▸ Task instructions
Retype every line from the one containing "Problem: Is the" through the last line of the records below, both included; leave out the pictures.
-.-.-
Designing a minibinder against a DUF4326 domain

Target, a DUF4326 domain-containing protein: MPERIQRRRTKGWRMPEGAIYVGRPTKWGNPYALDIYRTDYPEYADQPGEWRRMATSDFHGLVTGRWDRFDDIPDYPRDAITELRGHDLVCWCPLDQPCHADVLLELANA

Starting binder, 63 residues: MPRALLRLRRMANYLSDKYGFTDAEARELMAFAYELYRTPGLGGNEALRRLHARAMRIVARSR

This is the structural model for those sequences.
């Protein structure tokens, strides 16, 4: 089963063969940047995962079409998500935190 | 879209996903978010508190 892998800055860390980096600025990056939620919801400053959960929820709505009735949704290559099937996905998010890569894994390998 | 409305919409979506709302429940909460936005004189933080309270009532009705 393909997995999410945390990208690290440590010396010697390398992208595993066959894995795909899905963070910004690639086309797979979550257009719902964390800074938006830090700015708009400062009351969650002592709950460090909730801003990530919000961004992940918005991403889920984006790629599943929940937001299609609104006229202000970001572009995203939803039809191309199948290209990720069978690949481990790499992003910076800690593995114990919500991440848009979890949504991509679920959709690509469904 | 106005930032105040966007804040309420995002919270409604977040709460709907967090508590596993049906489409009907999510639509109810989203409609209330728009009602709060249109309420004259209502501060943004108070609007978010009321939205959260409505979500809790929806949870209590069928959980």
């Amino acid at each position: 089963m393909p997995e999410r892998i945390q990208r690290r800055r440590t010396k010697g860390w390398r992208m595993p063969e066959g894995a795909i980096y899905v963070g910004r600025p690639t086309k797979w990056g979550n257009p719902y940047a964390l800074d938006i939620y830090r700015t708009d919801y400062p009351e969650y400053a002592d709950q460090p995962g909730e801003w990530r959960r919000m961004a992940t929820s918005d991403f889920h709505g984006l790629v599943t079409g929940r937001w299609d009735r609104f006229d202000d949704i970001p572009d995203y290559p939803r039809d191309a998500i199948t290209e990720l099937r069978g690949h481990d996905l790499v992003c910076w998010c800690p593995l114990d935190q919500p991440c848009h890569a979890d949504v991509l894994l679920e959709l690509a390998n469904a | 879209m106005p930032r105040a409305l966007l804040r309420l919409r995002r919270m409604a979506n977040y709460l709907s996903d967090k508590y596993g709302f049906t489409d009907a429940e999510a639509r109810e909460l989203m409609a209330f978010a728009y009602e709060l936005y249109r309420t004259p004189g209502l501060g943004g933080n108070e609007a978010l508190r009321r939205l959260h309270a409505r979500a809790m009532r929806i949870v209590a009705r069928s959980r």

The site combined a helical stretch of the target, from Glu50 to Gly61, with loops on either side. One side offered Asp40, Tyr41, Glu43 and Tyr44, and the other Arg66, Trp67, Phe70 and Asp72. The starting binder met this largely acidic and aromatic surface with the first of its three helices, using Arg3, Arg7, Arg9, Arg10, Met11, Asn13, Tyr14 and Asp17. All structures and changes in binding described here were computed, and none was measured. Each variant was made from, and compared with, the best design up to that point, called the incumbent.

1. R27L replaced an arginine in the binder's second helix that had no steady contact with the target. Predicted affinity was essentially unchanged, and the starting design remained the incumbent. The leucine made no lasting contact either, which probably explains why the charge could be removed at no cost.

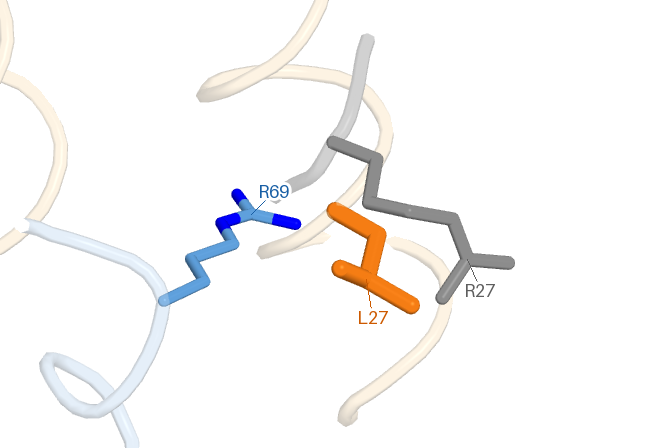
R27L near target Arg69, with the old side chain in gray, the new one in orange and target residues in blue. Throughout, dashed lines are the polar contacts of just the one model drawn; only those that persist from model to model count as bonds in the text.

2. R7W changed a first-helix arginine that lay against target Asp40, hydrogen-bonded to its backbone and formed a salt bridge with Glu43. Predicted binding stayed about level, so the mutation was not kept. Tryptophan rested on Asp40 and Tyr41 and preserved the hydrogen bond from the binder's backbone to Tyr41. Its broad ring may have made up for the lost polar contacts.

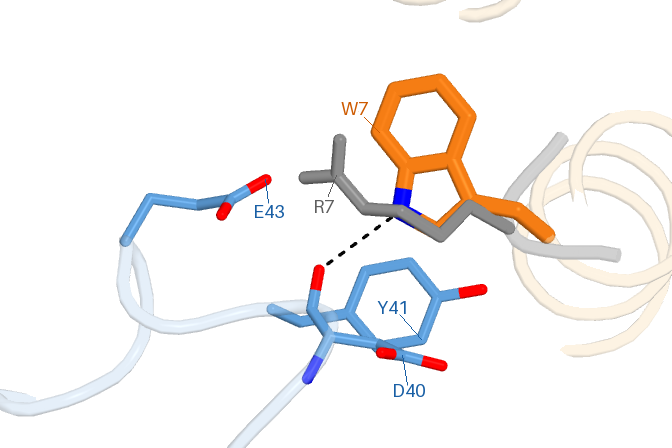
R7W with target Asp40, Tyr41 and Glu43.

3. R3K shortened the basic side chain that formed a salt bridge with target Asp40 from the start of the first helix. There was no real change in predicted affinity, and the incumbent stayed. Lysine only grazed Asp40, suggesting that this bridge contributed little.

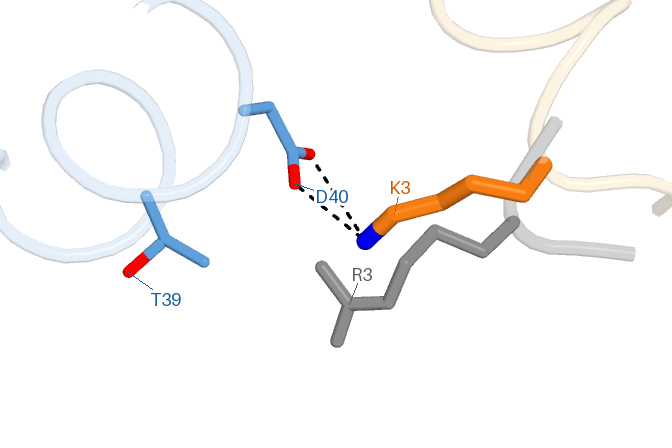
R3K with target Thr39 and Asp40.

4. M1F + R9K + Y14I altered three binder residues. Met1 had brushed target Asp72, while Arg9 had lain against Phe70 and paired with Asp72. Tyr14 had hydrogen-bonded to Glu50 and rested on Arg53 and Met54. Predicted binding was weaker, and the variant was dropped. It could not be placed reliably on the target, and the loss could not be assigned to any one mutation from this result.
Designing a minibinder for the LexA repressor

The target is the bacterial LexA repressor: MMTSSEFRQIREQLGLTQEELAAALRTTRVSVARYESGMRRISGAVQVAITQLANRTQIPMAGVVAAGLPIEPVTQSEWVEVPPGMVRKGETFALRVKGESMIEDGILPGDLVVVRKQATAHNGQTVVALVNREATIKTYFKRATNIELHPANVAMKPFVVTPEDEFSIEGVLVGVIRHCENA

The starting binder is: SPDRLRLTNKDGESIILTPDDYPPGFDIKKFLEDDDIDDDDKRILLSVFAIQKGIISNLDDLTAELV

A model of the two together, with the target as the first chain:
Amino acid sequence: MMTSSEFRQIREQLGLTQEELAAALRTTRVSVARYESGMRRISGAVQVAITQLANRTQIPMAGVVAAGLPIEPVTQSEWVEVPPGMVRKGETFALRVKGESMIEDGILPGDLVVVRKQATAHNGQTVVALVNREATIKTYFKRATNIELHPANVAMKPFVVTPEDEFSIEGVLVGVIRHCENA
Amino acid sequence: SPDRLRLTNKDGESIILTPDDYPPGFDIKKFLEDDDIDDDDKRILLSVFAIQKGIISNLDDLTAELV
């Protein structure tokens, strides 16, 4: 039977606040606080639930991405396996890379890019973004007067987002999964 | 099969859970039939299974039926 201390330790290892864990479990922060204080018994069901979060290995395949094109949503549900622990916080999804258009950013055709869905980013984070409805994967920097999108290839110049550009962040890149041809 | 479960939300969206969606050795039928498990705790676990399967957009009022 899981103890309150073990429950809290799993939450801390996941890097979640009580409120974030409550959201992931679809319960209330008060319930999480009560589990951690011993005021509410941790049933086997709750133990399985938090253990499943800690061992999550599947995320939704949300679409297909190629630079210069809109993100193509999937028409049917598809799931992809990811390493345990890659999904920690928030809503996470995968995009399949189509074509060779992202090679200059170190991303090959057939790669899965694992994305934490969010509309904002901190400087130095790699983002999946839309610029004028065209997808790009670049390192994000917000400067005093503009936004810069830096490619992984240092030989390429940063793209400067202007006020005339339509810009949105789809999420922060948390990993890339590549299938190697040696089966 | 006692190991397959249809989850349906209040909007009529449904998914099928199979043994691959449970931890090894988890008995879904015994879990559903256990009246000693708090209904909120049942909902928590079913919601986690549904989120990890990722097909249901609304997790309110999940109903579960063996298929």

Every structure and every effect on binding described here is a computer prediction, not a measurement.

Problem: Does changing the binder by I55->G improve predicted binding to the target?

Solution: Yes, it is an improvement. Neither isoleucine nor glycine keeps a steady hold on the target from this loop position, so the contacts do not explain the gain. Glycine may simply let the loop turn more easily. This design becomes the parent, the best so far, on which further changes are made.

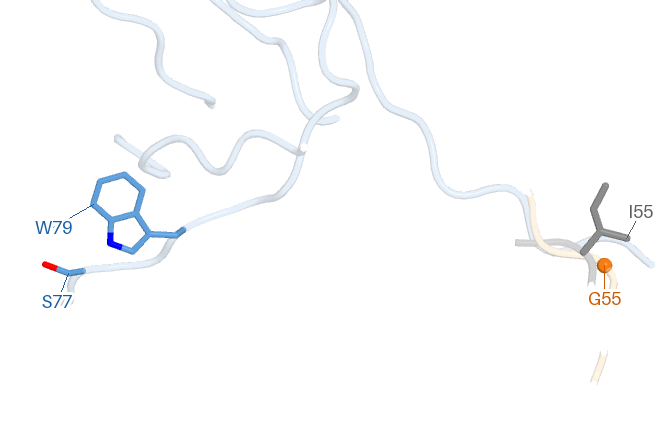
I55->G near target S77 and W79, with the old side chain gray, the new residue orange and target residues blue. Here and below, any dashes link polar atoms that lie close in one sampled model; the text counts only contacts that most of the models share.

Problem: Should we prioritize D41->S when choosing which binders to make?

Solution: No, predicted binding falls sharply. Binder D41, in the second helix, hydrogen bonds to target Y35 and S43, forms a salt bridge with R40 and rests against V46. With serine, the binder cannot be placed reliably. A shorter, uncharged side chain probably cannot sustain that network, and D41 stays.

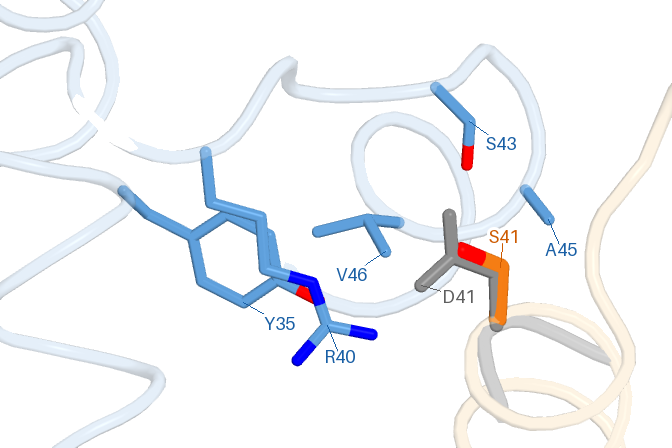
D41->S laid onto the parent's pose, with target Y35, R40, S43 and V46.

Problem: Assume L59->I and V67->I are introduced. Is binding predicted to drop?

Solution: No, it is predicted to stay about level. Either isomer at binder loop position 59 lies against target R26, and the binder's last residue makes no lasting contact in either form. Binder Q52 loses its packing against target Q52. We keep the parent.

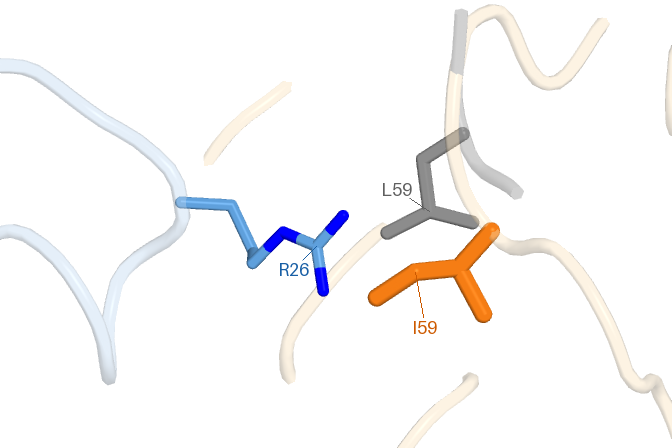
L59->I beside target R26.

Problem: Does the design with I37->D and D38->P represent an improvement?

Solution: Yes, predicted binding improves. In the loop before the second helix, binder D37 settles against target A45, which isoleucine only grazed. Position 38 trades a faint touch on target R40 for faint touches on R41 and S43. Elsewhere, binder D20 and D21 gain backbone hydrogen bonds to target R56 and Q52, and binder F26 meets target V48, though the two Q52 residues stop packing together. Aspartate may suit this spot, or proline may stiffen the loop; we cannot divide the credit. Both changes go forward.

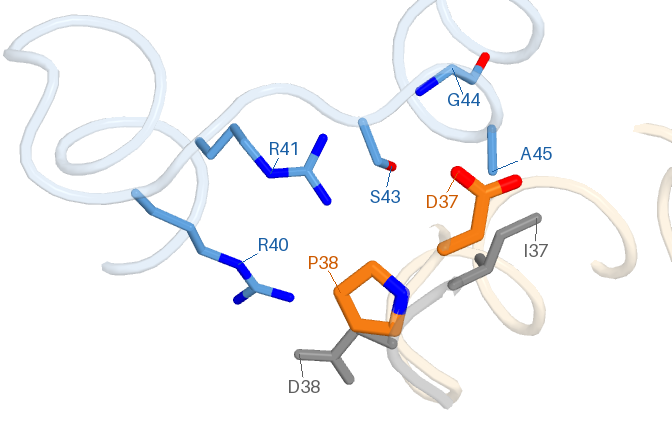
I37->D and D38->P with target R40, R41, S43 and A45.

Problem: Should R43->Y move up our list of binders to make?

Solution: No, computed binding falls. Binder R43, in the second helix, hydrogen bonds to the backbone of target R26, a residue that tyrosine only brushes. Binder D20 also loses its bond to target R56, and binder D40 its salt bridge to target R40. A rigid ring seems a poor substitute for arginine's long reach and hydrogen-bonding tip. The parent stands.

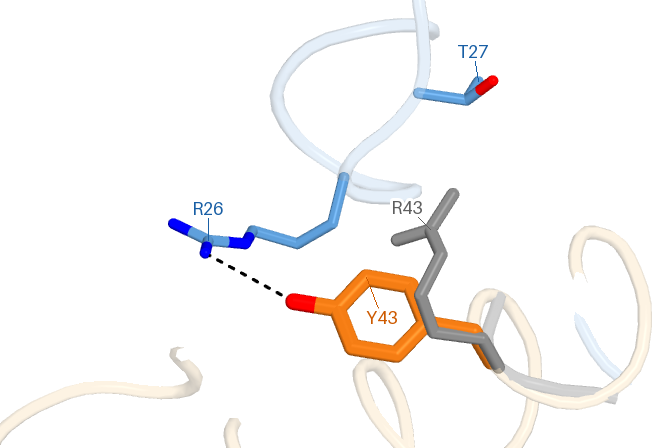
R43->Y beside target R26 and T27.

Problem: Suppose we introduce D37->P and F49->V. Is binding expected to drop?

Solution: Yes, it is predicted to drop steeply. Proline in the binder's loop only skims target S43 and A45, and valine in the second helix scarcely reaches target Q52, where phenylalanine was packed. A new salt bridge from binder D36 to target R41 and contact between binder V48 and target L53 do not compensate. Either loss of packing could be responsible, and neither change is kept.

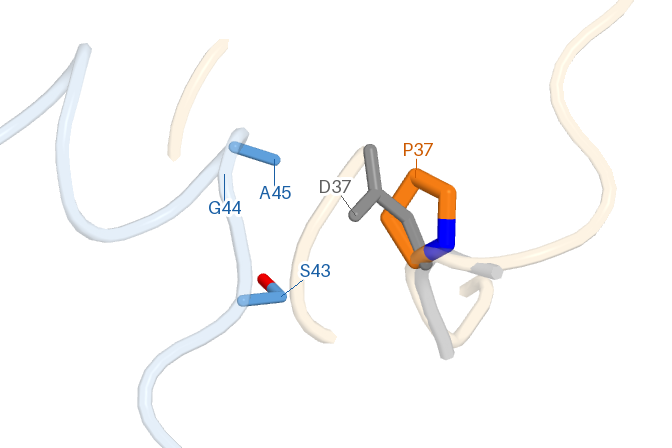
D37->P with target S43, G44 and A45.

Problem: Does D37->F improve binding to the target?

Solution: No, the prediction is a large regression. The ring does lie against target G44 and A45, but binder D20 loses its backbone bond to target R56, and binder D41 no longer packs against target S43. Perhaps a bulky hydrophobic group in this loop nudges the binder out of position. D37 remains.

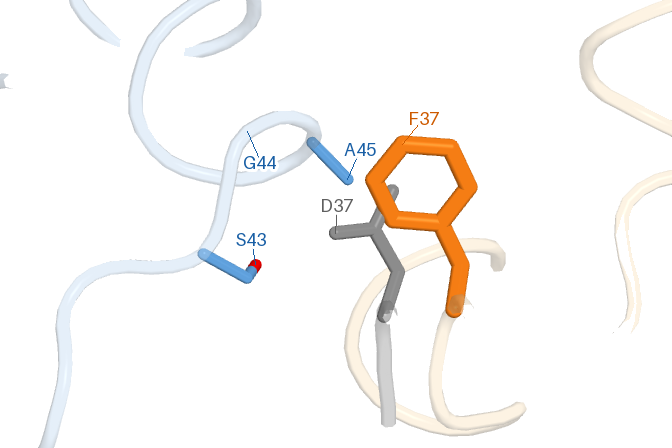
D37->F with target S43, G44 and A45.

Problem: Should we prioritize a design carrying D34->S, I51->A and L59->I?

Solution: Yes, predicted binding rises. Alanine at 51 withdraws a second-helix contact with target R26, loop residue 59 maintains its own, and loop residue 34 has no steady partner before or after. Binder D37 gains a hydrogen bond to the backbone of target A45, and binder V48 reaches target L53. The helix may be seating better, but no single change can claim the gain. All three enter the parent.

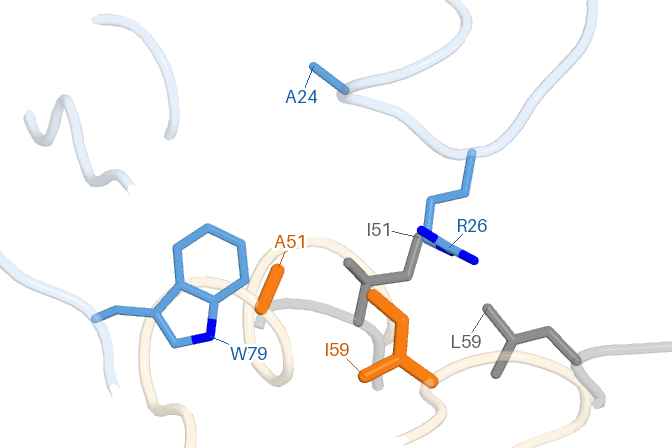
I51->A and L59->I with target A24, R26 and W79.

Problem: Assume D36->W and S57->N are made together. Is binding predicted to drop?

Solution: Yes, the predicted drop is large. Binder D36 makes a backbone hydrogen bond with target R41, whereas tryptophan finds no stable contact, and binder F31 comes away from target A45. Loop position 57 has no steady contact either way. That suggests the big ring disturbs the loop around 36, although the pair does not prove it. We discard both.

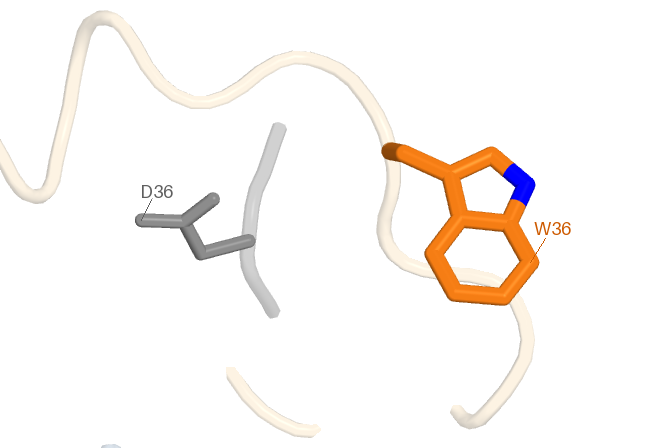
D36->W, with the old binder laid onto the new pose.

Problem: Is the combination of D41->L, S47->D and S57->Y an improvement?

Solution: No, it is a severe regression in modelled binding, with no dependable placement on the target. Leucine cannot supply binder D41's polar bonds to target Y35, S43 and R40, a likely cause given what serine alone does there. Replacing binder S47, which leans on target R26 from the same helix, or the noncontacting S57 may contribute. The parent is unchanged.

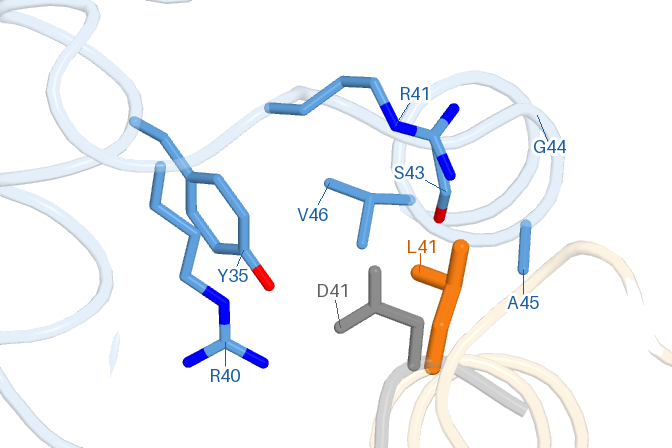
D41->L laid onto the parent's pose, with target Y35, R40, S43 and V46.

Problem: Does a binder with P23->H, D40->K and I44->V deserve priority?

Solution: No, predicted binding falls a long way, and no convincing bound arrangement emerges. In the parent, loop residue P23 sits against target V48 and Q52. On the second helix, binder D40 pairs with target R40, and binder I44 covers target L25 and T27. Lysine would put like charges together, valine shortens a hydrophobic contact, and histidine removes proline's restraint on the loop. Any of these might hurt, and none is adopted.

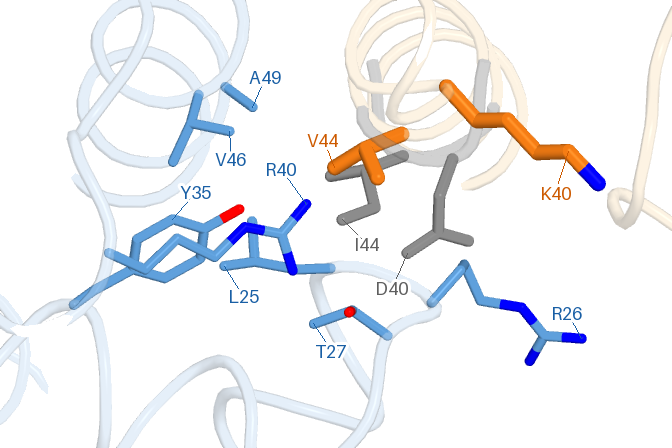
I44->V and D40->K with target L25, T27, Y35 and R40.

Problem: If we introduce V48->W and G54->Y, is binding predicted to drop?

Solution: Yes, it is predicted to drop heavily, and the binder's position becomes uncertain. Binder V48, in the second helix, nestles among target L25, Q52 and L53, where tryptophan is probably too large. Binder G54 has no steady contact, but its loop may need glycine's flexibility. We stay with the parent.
-.-.-
▸ Your solution
Problem: Is the combination of D41->L, S47->D and S57->Y an improvement?

Solution: No, it is a severe regression in modelled binding, with no dependable placement on the target. Leucine cannot supply binder D41's polar bonds to target Y35, S43 and R40, a likely cause given what serine alone does there. Replacing binder S47, which leans on target R26 from the same helix, or the noncontacting S57 may contribute. The parent is unchanged.

D41->L laid onto the parent's pose, with target Y35, R40, S43 and V46.

Problem: Does a binder with P23->H, D40->K and I44->V deserve priority?

Solution: No, predicted binding falls a long way, and no convincing bound arrangement emerges. In the parent, loop residue P23 sits against target V48 and Q52. On the second helix, binder D40 pairs with target R40, and binder I44 covers target L25 and T27. Lysine would put like charges together, valine shortens a hydrophobic contact, and histidine removes proline's restraint on the loop. Any of these might hurt, and none is adopted.

I44->V and D40->K with target L25, T27, Y35 and R40.

Problem: If we introduce V48->W and G54->Y, is binding predicted to drop?

Solution: Yes, it is predicted to drop heavily, and the binder's position becomes uncertain. Binder V48, in the second helix, nestles among target L25, Q52 and L53, where tryptophan is probably too large. Binder G54 has no steady contact, but its loop may need glycine's flexibility. We stay with the parent.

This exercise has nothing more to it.